Bear leaned back slightly, unconsciously trying to make the ideas connect with the subtle movement.
“Bear does not understand....” He tilted his head at her, quizzically studying her.
She nodded, politely. Honesty was worth respecting. Accurately stating one's lack of understanding was a strength she admired.
“Some things are too bad to be made good.”
She dragged him kicking and screaming to the room. Her subordinates had already moved the innocent out, taken him to a quiet, safe space far removed from this darkness. She forced him onto the table, breaking his arm near the shoulder when he resisted, then the opposite knee. Then the working elbow. His thrashing was violent enough that bones began to protude from the wounds.
Foolish. Understandable. But foolish.
“An innocent man suffered because of your pride. You will know a thousandfold what he learned. Death is not a reward I will grant you as long as I live, not until your mind is a shattered mass and your soul is dead within you. And when I kill you, when I finally remove your stain from the world around us, and send you to the Hell that awaits, I will leave your carcass for the maggots. You are not worthy of being fed to the dogs, to the beasts. I will watch you decay and I will-”
“Mar-gar-eet know things are bad. Why do bad things?”
She blinked, forcing the memory back. It refused to be kept away, forcing itself back again and again, until she spoke through it.
“Some things MUST be done.” It was the loudest she had been since entering these walls. She continued, softer: “To do them, sometimes Mar-gar must do bad things. Mar-gar does not like this.”
She took her first break, sipping water, considering her options. She brought her food, a delicious-smelling roast, into the hall with her. Alain would smell it and know, and would be deprived the food he had tasted so much before. She would not let Alain taste food worth the name ever again.
What could she do, now? No doctor could mend the innocent's mind. No healing could fix him. He was gibbering, a mess of words and flesh and torment.
She had to try.
She left the hallway, for the kitchen. She found the sweetest treats they had, and left for the quiet room. The safe room.
He had not moved since he was put there. Curled like a fetus, sobbing unending. She ordered a subordinate to give him the treat, to be as careful and kind as possible.
The poor innocent did not notice. He began choking on the sweets, his body seizing on the floor.
Asphyxiation was a painful, slow death. She refused to let him suffer it. Society's concept of what was brutal and what was merciful was revolting to her. So many quick deaths were thought unkind merely for what their result was. But to be unaware of death was the ultimate kindness.
She grabbed him by the shoulders and charged the spell, violently exploding him. The poor, innocent mind she had destroyed was eliminated in an instant. The mess was nothing to her. Nothing compared to what she had done.

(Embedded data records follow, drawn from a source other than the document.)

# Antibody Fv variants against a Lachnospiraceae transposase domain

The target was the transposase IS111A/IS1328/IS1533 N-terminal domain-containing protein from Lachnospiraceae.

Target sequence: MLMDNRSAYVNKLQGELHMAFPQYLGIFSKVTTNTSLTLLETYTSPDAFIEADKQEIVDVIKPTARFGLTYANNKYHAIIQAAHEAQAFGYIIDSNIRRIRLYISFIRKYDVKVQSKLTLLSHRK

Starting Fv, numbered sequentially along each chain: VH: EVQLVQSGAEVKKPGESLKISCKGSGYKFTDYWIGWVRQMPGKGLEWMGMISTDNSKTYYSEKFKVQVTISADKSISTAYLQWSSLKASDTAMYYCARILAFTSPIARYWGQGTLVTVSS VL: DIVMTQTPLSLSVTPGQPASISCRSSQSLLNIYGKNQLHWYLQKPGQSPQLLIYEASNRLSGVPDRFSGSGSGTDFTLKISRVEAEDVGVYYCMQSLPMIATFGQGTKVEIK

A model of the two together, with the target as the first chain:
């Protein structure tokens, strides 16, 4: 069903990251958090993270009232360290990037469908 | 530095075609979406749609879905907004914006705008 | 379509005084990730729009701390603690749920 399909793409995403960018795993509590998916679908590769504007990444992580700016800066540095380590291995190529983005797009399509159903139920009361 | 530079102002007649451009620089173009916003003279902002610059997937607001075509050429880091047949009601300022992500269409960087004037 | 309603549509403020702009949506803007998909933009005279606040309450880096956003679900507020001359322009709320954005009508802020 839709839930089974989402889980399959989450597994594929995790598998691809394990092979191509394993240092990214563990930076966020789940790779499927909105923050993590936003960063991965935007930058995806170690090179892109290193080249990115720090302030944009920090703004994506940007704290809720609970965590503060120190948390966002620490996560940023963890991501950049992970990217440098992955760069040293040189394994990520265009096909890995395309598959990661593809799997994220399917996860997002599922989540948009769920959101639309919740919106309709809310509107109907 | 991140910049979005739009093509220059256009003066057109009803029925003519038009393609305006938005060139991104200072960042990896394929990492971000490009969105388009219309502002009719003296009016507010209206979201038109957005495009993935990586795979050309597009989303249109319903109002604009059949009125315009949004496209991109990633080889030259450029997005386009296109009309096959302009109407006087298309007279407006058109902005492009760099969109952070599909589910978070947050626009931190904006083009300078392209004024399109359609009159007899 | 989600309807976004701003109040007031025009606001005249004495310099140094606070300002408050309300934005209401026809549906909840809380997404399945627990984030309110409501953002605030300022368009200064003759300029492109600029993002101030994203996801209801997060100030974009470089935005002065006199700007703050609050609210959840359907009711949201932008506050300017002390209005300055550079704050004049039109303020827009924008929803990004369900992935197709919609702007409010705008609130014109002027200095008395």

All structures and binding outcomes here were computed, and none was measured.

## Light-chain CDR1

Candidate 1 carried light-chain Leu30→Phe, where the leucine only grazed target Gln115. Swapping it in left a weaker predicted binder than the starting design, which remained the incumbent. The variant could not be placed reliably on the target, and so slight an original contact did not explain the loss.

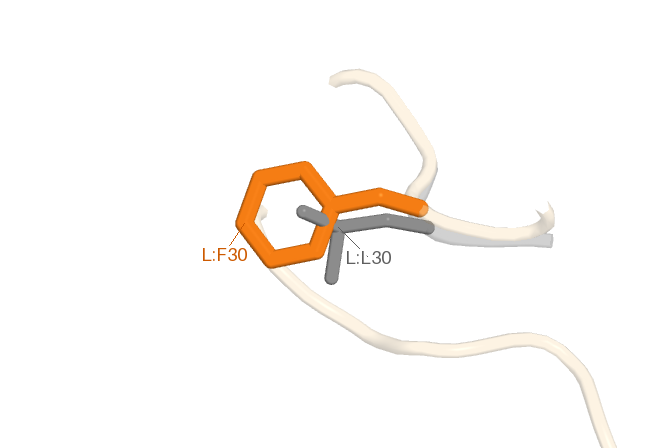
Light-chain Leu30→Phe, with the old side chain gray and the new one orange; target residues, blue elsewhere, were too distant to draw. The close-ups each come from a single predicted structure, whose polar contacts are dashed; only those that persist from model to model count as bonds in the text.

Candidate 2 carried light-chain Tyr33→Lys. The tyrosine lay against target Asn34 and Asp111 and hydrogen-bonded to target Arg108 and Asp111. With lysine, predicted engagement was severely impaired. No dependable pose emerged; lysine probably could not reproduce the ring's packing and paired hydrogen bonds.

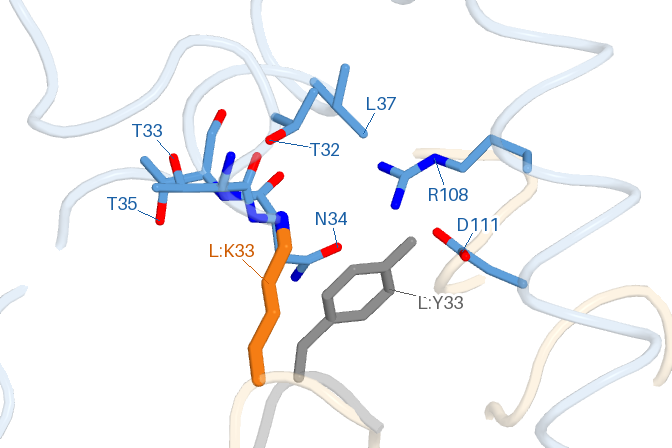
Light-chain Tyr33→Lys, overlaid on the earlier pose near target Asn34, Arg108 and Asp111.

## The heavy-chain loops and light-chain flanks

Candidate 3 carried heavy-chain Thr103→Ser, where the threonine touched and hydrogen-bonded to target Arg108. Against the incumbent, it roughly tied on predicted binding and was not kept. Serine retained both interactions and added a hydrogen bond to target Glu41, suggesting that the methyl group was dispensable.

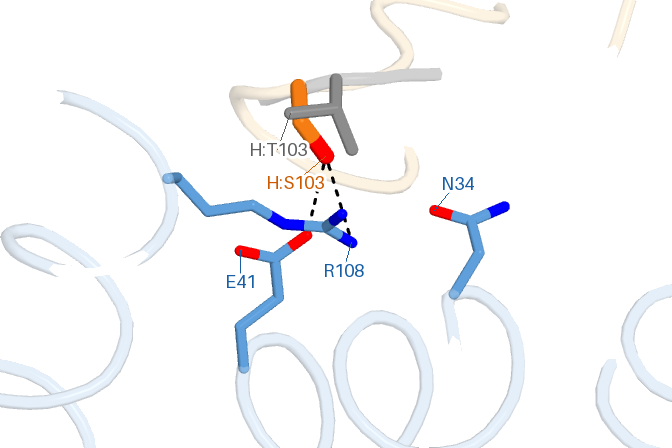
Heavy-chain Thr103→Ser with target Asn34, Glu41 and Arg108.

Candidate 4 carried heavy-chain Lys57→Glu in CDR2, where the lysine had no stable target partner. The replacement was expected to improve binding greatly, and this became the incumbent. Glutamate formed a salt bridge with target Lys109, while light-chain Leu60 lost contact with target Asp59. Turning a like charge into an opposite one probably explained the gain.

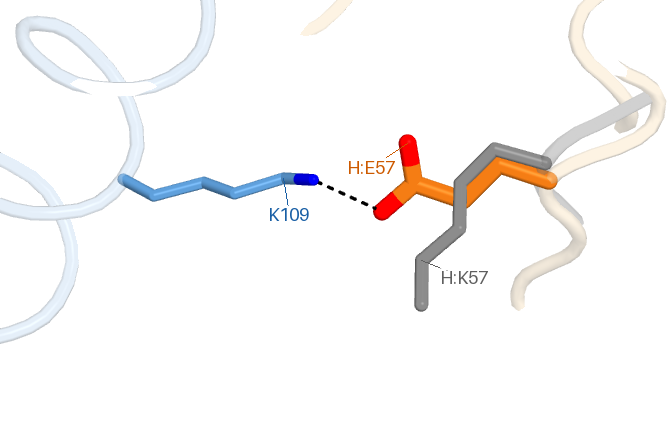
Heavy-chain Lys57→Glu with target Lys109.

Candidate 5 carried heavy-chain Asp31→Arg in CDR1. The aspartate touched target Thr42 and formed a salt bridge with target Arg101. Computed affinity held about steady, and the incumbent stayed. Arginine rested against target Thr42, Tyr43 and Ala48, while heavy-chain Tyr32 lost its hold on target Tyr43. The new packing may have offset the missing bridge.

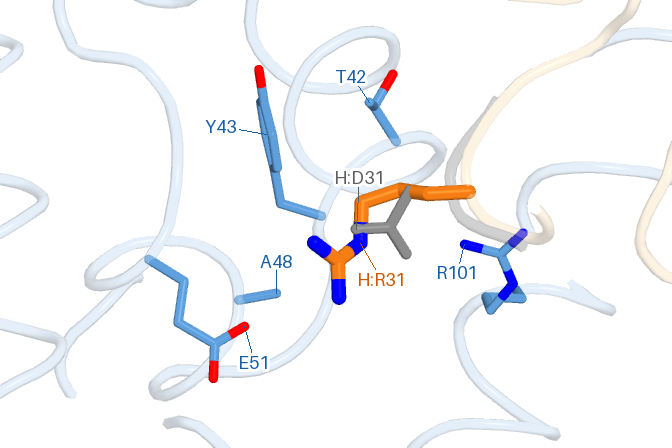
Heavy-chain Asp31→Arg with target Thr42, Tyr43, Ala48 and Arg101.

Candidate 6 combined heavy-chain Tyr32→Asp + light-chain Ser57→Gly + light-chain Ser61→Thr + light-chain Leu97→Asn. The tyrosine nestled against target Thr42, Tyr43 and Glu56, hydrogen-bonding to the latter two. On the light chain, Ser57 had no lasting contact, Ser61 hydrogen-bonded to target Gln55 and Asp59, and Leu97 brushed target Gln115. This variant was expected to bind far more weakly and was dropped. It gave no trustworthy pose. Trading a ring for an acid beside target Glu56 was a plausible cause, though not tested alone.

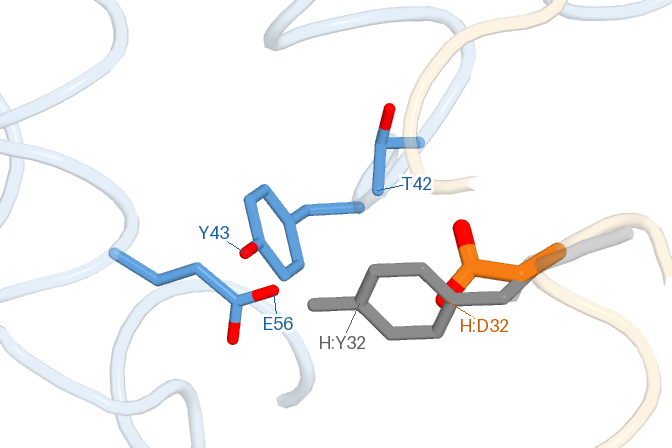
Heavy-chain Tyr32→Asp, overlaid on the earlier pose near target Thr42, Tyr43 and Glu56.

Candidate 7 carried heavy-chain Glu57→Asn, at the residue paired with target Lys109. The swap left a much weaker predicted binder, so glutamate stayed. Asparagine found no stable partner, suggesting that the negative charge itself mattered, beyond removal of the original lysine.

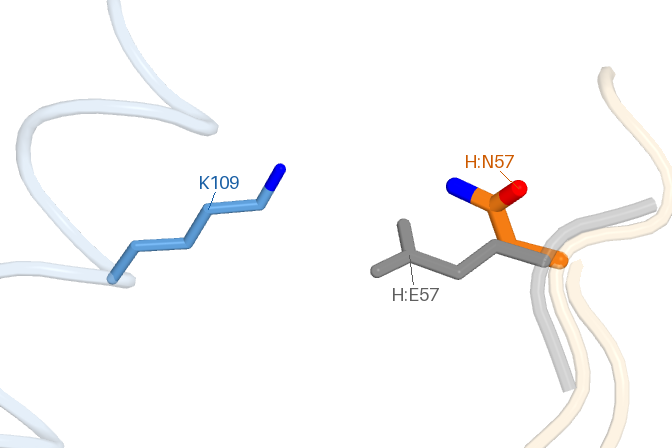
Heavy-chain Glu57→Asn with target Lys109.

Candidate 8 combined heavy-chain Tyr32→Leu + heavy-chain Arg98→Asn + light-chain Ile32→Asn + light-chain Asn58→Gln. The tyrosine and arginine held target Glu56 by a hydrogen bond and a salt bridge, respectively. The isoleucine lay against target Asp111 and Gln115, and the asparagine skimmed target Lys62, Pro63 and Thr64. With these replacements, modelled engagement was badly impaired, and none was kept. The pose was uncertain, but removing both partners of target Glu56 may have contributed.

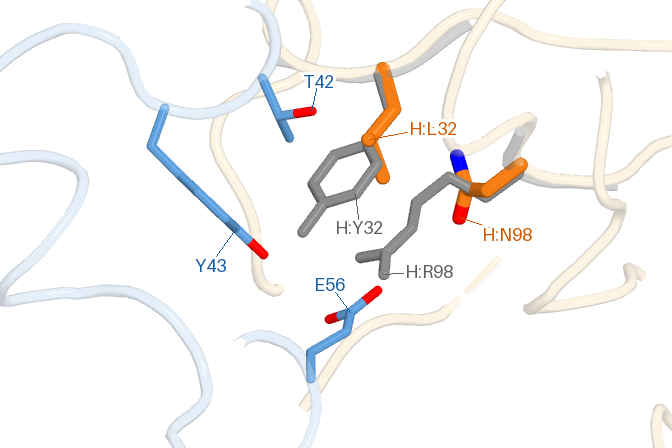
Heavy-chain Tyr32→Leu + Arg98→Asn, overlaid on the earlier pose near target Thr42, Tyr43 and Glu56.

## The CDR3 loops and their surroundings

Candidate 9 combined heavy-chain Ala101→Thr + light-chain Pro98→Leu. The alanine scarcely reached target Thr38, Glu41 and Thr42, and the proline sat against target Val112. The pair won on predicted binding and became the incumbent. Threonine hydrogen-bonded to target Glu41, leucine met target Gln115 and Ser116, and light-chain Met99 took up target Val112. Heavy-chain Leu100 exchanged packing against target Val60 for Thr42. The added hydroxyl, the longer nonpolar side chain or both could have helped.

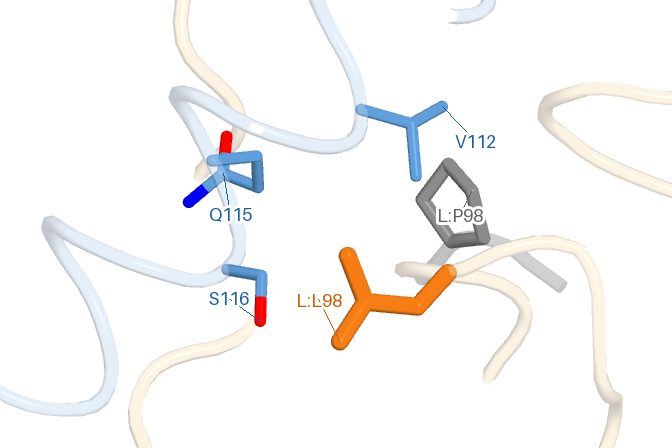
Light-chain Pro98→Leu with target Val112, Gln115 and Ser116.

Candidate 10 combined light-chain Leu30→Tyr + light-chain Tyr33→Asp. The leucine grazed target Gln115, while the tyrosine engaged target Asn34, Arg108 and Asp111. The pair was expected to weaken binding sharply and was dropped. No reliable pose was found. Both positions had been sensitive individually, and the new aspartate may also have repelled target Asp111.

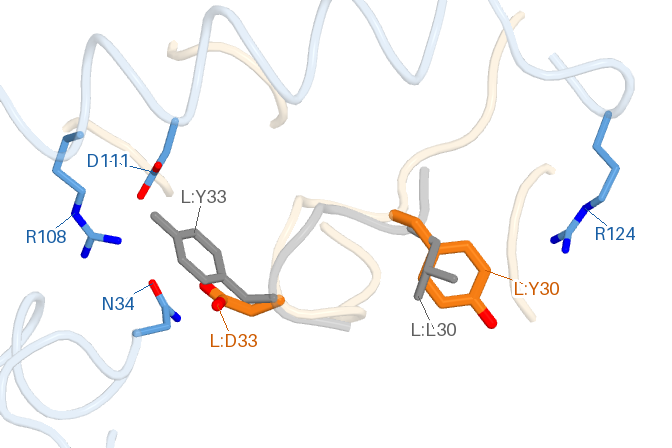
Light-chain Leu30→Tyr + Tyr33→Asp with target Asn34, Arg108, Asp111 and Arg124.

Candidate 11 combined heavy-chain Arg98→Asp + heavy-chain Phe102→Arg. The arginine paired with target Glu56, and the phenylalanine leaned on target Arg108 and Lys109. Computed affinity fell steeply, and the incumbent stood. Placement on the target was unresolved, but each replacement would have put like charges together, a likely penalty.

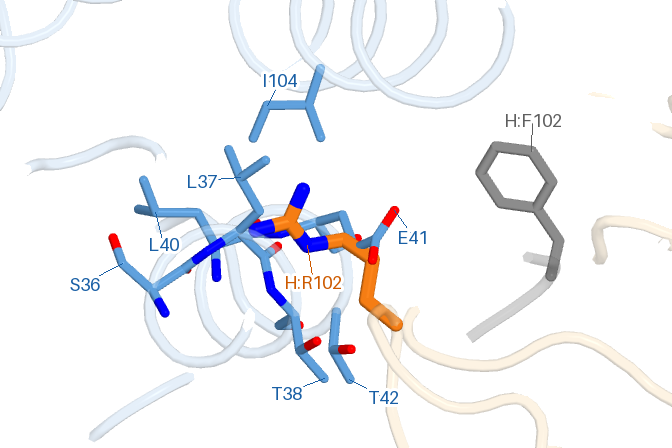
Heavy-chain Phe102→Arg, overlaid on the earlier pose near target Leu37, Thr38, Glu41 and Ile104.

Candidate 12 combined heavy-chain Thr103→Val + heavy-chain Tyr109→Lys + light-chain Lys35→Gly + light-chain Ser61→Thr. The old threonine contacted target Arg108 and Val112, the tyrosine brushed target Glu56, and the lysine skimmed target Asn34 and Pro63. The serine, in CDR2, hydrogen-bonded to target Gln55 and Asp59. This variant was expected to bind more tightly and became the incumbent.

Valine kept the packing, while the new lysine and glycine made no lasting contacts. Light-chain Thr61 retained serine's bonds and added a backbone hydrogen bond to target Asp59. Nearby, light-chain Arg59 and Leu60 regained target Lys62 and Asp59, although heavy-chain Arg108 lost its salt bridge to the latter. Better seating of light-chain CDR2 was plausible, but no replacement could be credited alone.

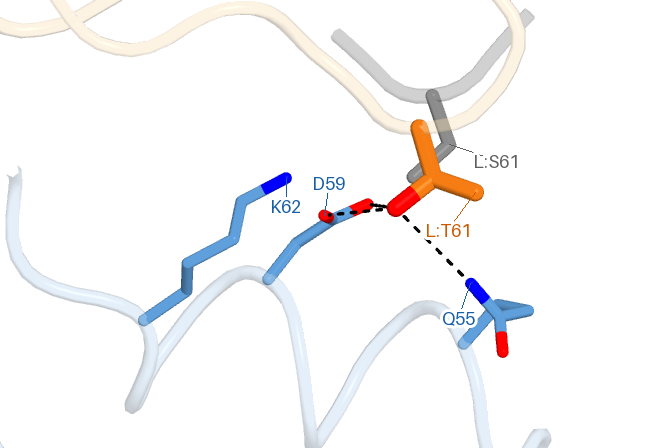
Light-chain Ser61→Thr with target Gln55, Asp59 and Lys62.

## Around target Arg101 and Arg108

Alain's torment lasted four months. Every hour, on the hour, she reminded him of what he had done, and why she was destroying him. He was fed only pieces of the other prisoners. The slavers, the somnus magnates, those who had become wealthy off the work of the desperate poor to destroy the helpless poor, none suffered as Alain did.
Because she knew her work was necessary, and the punishment she deserved she could not issue. Alain suffered for both of them. It still wasn't enough. She made sure the process was as protracted as possible, took as long as possible, and he still didn't suffer enough. She still didn't suffer enough.
Bear took some time to consider her words carefully, and when he had concluded, he spoke to her.
“Mar-gar-eet is Dutiful Owl.”
She stared at him, her heart stopping.
Here was someone downtrodden, beaten by the world and hated by the vile and repulsive. Someone strong in spite of fate, and not because of it.
The weight lifted, ever-so-slightly. The memory faded, for now. It was the most relief she had felt since that day. The endless string of self-condemnation had paused for the briefest of moments.